Bu mesaja öfkelendiği anlaşılan 4 kardeşin 3'ü cep telefonlarını kırıp, attı. Dün akşam üzeri bağevinde yemek yiyen 4 kardeş, bağ evine birlikte geldikleri Beraris'e ait 34 BER 49 plakalı otomobilin kapılarını açıp yüksek sesle müzik dinlemeye başladı, ardından 4 kardeşten kız olan Sajen evin arka tarafında bulunan kulübede, erkek olan Beraris evin giriş bölümündeki holde, İstanbul Beykoz'da kısa dönem askerliğini yapan ve annesinin ölümü nedeniyle izin alan Raden evin sağ tarafında bulunan küçük kulübede ve kız olan Rulin de evin girişinde iple kendini astı. Bu arada baba Necdet Sağocak, görevli Hayri Tepebaşılı'yı arayarak çocukları kontrol etmesini istedi. Eve gelen Tepebaşılı, girişte ilk cesedi ardından da diğerlerini görünce şoka girdi ve durumu önce jandarmaya, sonra babaya bildirdi. Olay yerine gelen jandarma ve polis ekiplerinin yaptığı incelemenin ardından 4 kardeşin cesetleri Kahramanmaraş Devlet Hastanesi morguna konuldu. Evde yapılan incelemede kardeşlerin evin ön kısmındaki terasta oturdukları, alkolsüz içecek içip çerez yedikleri ve çok miktarda sigara içtikleri dikkat çekti. Terasta ayrıca yere düşen sigara paketleri ile kırık soda şişeleri görüldü. Evin içinin da dağınık olduğu da gözden kaçmadı. Bağ evinin önünde park edilmiş, Beraris'e ait otomobilin içinde de yiyecek içecek artıkları bulunduğu görüldü.

YAN YANA DEFNEDİLDİLER

Yapılan otopsinin ardından 4 kardeşin cenazeleri yakınlarına teslim edildi. Ulucami'de kılınan cenaze namazının ardından Şeyh Adil Mezarlığı'na götürülen cenazeler, yan yana açılan mezarlarda toprağa verildi. Baba Necdet Sağocak'ın katılmadığı cenaze töreninde, asker olan Raden Sağocak'ın cenazesini askerler taşıdı.

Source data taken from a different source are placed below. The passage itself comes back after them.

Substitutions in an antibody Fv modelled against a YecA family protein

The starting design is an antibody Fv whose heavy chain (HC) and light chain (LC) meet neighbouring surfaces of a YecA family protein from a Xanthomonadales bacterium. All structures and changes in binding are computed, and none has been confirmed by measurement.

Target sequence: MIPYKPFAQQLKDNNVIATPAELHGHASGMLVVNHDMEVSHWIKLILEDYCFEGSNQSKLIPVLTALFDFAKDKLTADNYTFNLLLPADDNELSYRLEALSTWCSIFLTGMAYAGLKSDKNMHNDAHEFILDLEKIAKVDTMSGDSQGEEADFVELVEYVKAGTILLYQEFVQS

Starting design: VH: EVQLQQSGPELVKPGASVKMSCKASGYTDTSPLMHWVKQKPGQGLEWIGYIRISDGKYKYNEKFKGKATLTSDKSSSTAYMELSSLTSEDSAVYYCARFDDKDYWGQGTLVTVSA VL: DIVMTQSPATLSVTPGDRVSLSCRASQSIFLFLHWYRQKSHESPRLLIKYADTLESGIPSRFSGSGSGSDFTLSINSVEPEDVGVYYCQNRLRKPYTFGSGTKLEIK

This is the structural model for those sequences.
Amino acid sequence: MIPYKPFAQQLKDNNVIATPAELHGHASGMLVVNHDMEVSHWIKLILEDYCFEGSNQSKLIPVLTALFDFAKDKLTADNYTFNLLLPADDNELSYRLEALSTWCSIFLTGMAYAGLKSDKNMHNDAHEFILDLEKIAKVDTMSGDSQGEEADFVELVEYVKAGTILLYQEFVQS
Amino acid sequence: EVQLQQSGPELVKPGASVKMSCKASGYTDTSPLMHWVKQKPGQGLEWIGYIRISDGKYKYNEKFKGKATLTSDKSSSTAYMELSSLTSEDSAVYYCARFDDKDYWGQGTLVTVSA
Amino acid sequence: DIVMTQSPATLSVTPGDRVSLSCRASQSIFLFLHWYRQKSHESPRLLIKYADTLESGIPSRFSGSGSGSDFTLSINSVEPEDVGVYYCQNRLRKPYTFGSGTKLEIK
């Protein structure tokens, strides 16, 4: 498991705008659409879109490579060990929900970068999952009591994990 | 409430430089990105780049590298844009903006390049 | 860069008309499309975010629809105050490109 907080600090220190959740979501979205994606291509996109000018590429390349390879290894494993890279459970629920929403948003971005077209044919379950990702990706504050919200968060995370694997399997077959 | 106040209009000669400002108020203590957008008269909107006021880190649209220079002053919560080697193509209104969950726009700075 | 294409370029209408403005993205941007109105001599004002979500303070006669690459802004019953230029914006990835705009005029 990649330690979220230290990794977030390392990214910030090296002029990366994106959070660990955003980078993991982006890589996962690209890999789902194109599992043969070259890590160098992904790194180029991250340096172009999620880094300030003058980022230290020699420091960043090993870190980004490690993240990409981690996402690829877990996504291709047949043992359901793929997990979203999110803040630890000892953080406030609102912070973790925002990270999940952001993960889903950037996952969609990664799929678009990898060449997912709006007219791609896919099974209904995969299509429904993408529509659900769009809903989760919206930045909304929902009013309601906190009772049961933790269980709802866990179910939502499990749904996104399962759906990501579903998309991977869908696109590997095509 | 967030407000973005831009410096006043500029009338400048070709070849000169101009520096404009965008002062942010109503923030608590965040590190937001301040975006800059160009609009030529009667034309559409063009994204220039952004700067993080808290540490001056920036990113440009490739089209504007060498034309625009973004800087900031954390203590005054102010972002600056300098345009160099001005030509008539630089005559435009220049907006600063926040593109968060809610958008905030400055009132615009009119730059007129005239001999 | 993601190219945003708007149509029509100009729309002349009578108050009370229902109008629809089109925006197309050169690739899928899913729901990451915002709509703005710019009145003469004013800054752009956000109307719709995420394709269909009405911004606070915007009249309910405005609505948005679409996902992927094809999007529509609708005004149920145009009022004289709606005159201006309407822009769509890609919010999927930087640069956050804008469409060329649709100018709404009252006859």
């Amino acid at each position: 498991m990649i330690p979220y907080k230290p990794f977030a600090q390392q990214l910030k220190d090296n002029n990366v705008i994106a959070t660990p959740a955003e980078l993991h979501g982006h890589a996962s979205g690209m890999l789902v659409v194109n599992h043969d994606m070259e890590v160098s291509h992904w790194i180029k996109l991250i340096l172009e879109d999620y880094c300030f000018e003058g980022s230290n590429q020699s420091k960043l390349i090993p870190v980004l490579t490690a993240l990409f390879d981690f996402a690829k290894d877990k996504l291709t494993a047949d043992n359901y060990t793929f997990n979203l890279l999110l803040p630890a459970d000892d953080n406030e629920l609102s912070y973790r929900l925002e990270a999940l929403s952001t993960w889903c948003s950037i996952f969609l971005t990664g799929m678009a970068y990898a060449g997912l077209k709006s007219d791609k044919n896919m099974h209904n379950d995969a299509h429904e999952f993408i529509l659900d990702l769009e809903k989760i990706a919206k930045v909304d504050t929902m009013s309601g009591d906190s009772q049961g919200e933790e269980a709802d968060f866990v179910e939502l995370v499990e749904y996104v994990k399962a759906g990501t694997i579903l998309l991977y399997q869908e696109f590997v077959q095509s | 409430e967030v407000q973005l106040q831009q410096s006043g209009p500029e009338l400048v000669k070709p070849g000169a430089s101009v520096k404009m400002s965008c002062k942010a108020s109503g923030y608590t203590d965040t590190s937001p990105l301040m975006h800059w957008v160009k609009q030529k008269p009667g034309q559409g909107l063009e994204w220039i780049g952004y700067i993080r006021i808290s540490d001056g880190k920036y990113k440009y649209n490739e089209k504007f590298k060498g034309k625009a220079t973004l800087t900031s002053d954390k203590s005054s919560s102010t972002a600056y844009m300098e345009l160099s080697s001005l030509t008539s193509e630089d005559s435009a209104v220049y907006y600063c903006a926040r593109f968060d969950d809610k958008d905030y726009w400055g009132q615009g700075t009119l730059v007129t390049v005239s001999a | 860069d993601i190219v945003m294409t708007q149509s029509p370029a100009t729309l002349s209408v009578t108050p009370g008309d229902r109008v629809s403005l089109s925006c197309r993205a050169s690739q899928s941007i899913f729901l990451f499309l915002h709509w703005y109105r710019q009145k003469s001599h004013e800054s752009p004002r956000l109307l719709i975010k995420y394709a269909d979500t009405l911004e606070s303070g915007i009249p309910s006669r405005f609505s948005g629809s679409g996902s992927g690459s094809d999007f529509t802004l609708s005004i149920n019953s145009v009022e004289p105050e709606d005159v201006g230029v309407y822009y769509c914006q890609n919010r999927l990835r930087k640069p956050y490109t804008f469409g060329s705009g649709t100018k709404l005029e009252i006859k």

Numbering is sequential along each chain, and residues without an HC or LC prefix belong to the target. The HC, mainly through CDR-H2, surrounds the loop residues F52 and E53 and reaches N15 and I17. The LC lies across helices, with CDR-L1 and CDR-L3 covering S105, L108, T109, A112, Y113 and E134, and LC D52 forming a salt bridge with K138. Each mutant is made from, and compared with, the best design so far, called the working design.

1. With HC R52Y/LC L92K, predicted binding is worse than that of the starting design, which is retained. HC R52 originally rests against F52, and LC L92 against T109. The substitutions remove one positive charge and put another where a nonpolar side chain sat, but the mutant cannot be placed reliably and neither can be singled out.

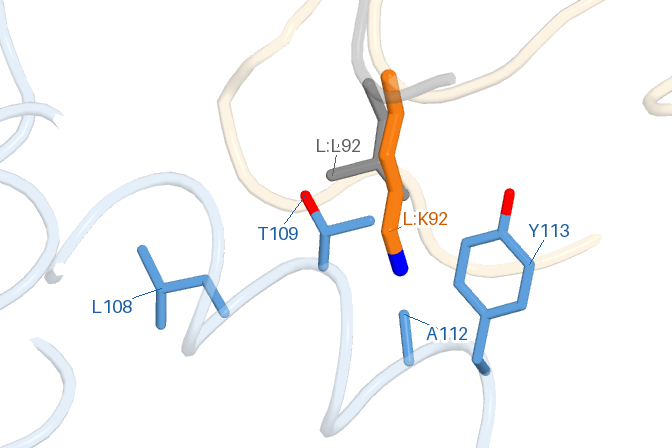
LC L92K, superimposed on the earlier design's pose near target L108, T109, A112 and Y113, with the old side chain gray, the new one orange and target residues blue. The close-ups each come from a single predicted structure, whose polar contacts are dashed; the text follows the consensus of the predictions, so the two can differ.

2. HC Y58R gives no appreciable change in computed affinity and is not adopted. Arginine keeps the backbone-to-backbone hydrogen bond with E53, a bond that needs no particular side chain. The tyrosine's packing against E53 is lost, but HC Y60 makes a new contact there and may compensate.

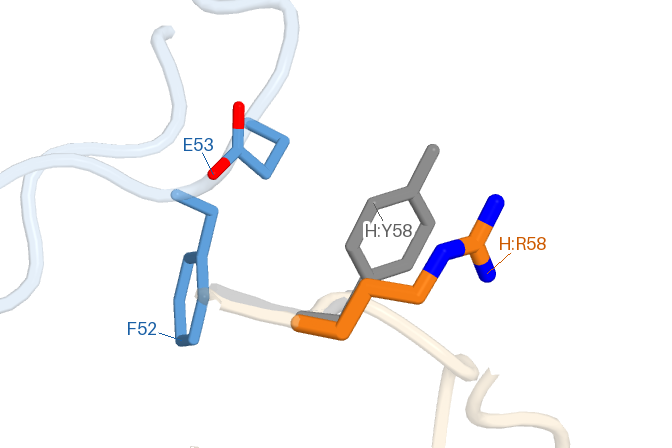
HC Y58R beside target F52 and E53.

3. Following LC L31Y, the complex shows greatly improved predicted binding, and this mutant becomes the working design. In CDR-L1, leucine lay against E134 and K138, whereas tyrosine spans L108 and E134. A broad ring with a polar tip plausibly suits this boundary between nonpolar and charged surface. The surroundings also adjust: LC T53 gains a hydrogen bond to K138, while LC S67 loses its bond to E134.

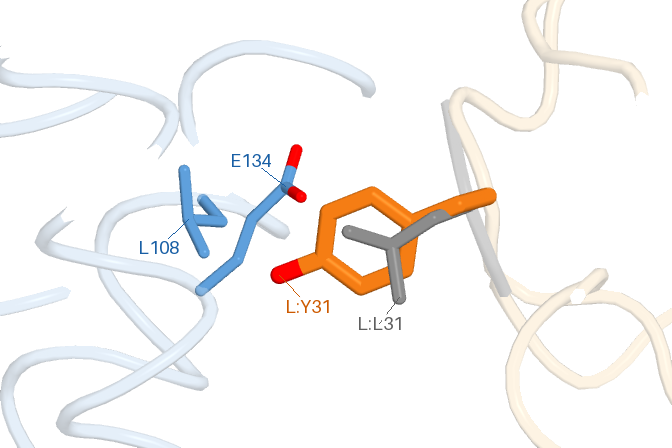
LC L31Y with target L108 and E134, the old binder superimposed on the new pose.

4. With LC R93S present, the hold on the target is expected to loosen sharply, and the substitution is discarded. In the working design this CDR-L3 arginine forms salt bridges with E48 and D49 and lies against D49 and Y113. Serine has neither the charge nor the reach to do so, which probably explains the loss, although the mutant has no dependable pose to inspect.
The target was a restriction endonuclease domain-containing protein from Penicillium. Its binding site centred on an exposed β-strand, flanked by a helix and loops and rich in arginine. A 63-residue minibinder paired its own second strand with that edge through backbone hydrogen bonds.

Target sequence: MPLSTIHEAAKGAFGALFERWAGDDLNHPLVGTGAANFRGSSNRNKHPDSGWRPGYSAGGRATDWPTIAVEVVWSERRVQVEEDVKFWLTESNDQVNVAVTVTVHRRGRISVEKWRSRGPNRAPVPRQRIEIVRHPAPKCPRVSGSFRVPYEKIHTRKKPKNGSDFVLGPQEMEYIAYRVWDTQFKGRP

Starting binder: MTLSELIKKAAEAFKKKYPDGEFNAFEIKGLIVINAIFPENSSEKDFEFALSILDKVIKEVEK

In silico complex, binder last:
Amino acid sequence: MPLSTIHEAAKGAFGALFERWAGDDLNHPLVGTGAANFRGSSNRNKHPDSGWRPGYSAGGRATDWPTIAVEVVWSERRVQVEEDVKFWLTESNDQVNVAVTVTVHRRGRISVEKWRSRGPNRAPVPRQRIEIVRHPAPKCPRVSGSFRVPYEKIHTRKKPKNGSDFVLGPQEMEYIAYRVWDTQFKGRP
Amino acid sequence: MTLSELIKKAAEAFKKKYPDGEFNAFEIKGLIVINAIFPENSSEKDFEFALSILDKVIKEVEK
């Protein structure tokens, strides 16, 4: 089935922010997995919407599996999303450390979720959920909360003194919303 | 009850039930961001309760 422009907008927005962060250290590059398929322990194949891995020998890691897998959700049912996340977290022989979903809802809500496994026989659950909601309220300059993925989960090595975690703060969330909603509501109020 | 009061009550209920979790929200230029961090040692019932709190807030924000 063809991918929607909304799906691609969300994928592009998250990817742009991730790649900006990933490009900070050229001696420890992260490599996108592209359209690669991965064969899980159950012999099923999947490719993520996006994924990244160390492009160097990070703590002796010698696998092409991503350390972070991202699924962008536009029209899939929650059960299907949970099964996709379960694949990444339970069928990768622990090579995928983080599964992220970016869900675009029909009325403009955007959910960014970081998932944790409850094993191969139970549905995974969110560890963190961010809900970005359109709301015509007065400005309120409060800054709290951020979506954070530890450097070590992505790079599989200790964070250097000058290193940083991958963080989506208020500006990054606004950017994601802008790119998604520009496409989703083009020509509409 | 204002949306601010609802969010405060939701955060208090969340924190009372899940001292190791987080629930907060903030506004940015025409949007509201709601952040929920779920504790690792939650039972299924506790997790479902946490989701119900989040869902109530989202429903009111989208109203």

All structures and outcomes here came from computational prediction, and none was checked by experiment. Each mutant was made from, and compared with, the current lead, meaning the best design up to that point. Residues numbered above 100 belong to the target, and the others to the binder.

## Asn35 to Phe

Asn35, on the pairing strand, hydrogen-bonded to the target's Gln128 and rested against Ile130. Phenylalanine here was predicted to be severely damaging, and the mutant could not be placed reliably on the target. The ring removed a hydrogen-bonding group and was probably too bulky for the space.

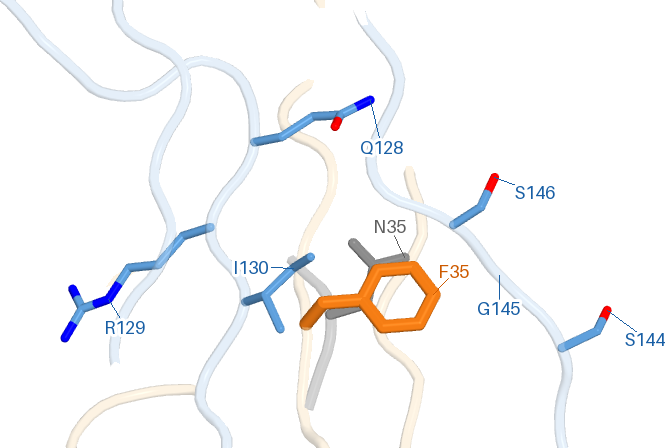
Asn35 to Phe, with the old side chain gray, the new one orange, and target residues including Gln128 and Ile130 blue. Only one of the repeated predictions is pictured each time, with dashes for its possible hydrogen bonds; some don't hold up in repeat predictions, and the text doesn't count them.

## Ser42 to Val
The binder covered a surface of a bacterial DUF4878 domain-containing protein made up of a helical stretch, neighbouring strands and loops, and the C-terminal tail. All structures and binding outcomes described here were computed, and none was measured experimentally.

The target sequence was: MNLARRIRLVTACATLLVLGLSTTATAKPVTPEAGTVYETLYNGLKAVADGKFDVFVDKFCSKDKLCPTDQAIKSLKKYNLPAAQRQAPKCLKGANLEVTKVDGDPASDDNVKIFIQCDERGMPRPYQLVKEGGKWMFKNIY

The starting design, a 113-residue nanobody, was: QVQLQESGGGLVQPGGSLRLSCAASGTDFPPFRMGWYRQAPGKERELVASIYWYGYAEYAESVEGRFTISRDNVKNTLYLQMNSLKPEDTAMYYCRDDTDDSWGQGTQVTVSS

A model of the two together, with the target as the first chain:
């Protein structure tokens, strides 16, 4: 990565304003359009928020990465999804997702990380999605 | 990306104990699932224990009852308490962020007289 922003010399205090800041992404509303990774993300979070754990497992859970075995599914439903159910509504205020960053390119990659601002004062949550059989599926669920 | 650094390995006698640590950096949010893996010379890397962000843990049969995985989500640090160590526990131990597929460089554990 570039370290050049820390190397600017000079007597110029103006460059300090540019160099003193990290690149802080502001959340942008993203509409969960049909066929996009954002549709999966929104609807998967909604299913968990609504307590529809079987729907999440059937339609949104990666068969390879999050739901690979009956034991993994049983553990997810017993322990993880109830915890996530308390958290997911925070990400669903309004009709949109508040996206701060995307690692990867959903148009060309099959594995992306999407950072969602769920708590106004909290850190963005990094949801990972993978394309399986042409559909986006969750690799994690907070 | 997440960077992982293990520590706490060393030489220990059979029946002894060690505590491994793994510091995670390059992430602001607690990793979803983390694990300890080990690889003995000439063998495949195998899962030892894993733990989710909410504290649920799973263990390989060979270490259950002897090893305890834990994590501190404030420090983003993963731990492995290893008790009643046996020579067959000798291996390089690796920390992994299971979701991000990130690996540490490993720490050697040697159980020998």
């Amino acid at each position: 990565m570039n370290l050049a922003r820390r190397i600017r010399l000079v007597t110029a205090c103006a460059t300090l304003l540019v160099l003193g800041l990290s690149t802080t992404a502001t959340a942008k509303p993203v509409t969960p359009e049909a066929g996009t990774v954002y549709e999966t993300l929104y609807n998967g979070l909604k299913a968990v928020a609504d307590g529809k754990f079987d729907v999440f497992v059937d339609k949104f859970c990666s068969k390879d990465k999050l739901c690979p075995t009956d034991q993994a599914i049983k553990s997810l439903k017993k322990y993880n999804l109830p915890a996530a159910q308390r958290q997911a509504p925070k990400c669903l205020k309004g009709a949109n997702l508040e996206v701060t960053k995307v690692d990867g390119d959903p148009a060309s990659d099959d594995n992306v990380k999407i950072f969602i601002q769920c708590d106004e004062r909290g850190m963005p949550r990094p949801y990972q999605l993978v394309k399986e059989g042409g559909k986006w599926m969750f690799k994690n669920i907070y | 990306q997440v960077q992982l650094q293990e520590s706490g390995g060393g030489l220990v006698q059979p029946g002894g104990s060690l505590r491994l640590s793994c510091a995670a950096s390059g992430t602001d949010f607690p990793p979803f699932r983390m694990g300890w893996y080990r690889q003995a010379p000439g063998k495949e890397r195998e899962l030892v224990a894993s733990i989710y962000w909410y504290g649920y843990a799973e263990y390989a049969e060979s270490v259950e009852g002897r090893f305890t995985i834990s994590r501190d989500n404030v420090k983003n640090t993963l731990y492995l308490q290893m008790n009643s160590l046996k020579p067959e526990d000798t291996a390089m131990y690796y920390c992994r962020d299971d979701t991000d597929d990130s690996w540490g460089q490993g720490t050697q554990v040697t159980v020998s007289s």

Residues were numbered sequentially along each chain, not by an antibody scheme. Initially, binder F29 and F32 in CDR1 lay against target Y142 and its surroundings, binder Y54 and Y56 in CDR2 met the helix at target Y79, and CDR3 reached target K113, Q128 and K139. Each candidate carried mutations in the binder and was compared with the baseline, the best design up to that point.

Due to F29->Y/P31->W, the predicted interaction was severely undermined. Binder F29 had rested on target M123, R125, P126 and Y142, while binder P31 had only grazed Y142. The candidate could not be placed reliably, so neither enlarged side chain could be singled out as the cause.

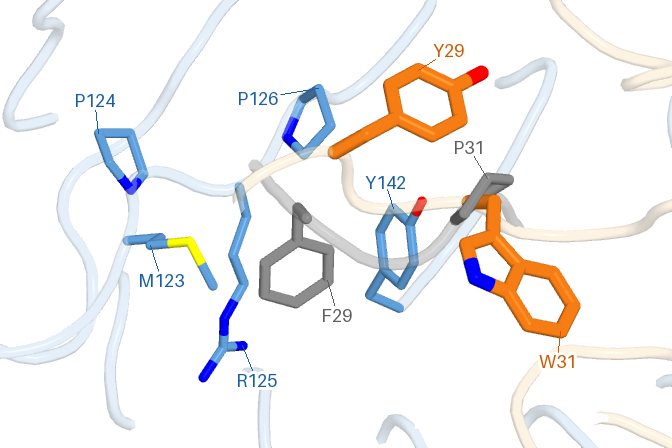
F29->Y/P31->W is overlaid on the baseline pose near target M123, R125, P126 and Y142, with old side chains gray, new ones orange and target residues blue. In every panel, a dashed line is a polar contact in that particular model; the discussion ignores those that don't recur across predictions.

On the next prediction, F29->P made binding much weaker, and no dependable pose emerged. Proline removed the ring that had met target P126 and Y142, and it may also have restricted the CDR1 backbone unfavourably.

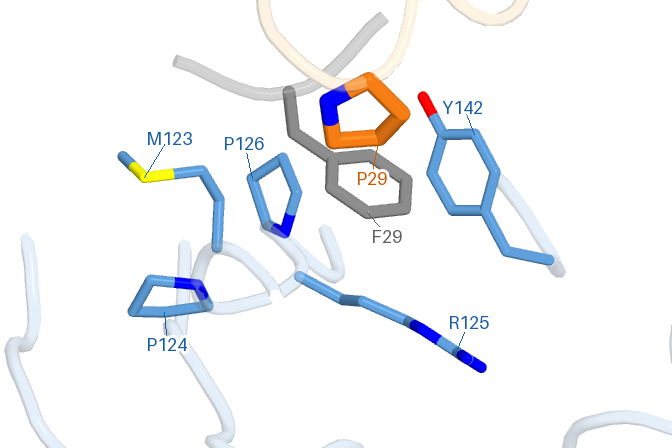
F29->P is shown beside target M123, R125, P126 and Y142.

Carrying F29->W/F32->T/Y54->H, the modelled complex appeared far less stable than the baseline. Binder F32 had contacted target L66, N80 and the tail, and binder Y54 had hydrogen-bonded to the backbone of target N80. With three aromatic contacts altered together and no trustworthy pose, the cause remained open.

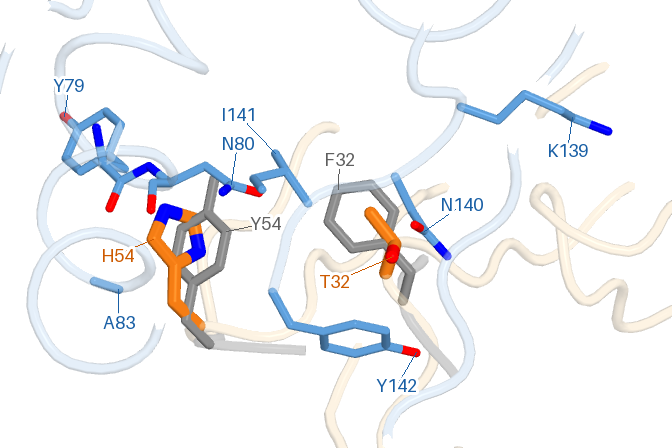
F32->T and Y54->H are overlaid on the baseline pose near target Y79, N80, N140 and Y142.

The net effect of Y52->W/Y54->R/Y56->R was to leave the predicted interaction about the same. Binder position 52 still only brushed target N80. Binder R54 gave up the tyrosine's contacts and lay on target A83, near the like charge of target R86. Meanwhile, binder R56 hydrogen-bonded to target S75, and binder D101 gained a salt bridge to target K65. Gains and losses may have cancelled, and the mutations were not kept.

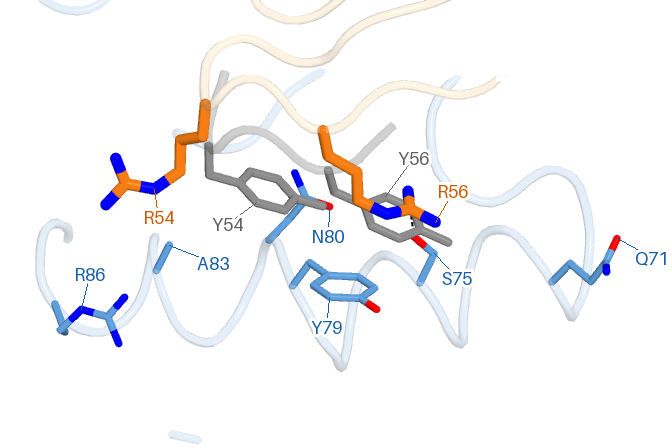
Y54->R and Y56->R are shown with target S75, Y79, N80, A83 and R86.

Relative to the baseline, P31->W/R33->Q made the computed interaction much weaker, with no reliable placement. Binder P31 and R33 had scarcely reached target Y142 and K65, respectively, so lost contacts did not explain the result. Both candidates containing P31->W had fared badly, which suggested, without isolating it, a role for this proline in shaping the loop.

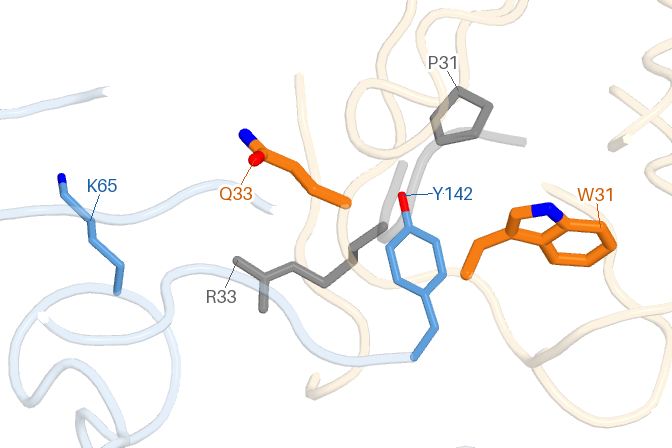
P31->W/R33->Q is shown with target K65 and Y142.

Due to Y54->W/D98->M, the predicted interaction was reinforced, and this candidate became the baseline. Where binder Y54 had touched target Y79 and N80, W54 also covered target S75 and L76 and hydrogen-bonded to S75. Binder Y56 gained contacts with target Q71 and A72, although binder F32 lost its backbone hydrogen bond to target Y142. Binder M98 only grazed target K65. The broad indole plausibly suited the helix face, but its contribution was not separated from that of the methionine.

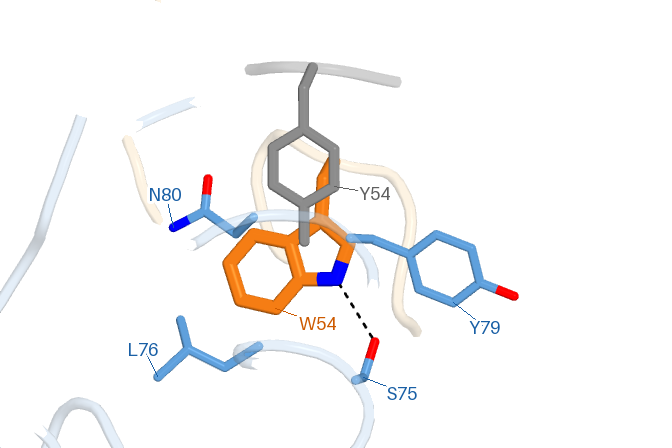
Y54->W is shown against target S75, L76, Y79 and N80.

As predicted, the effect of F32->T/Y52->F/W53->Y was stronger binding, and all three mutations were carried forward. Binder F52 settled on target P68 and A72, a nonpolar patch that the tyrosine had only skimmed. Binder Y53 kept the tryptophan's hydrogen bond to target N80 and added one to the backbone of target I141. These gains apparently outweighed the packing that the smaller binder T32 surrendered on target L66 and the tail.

BABA: ANNELERİNE ÇOK DÜŞKÜNDÜ

4 çocuğunun ölümüyle şoke olan baba Necdet Sağocak, fenalaşınca dün gece özel bir hastaneye götürüldü. Burada sakinleştirici iğne yapılan baba tekrar evine döndü ve bugün sabah taziyeleri kabul etmeye başladı. Büyük şok yaşayan baba Sağocak, DHA'ya konuşurken, sağlık durumunun iyi olmadığını, uzun konuşamayacağını, yaşamlarına son veren 4 çocuğunun anneleri Neyran'a aşırı bir ilgi ve bağlılıklarının bulunduğunu ve bu nedenle yaşamlarına son verdiklerini tahmin ettiğini söyledi. Eşi Neyran'ın yakınlarını ziyaret için gittiği İstanbul'da rahatsızlanması üzerine tedavi altına alındığını belirten Sağocak, "Eşim orada vefat etti. Kendisi oralı olduğu için İstanbul'da defnettik. Çocukların annelerine karşı aşırı bir ilgi ve bağlılıkları vardı. Vefat edince çok etkilendiler" dedi. Eşinin hastalığından itibaren çocuklarının da yaşamlarına son verebilecekleri şeklinde kendisinde bir intiba oluştuğunu ve bu nedenle kendileri ile daha yakından ilgilendiğini anlatan Sağocak şunları söyledi:

"Eşim 15 Nisan'da vefat etti. Biz de cenazeyi defnettikten sonra otomobil ile Kahramanmaraş'a döndük. Çocuklar beni eve bıraktıktan sonra yeniden İstanbul'da gittiler. Sonradan geri geldiler. Daha sonradan öğrendiğime göre, İstanbul'da iken bir kez konyak içerisine uyku ilacı alarak uyumuşlar ama bir şey olmamış. Daha sonra da bir ormanlık alana giderek orada intihar etmek istemişler. Üvey kız kardeşleri Berja kendilerine engel olmuş. Bunun üzerine de Kahramanmaraş'ta intihar etmeye karar vermişler. Buraya geldiklerinde evde anneleri ile anıları olduklarını ve bu nedenle de olayın meydana geldiği bağ evinde kalmayı düşündüklerini söylediler. Ben de intihar fikrinden vazgeçerler iyi olur düşüncesi ile buna olumlu baktım. Orada bir çalışanımız da vardı. Ben de günlük olarak gidip geliyordum. İntihar fikrinde kararlı hale gelirler düşüncesi ile üstlerine fazla gitmedim ve bu işe polis filan karıştırmak istemedim. Hayli iyilerdi ve düzelmeye başlamışlardı. Kardeşlerin üzerinde Beraris'in büyük etkisi vardı. Cep telefonlarını kırdıkları için sadece bir telefonları vardı. Onlara, 'Eğer intihar ederek yaşamınıza son verirseniz anneniz asıl o zaman ölür' şeklinde mesaj atmıştım. Ama intihar ederek yaşamlarına son vermeleri beni hayli yıktı. Çocuklarımın intihar etmesinde Beraris'in etkisi olduğunu düşünüyorum. Çünkü onun hepsi üzerinde ikna edici gücü vardı. Tek pişmanlığım olaya polisi karıştırmamam. Polis olayın içine girerse intihar kararlarını pekiştirir diye düşündüm. Elimizden geleni yaptık. Ama bu uzun süreli bir şey. Benimle iletişimleri zayıftı. Hep annelerine yöneldiler, ben kendime çekmeye çalıştımsa da bunu hiç başaramadım. Benimle zaman zaman sadece Beraris ve Saje konuşurdu."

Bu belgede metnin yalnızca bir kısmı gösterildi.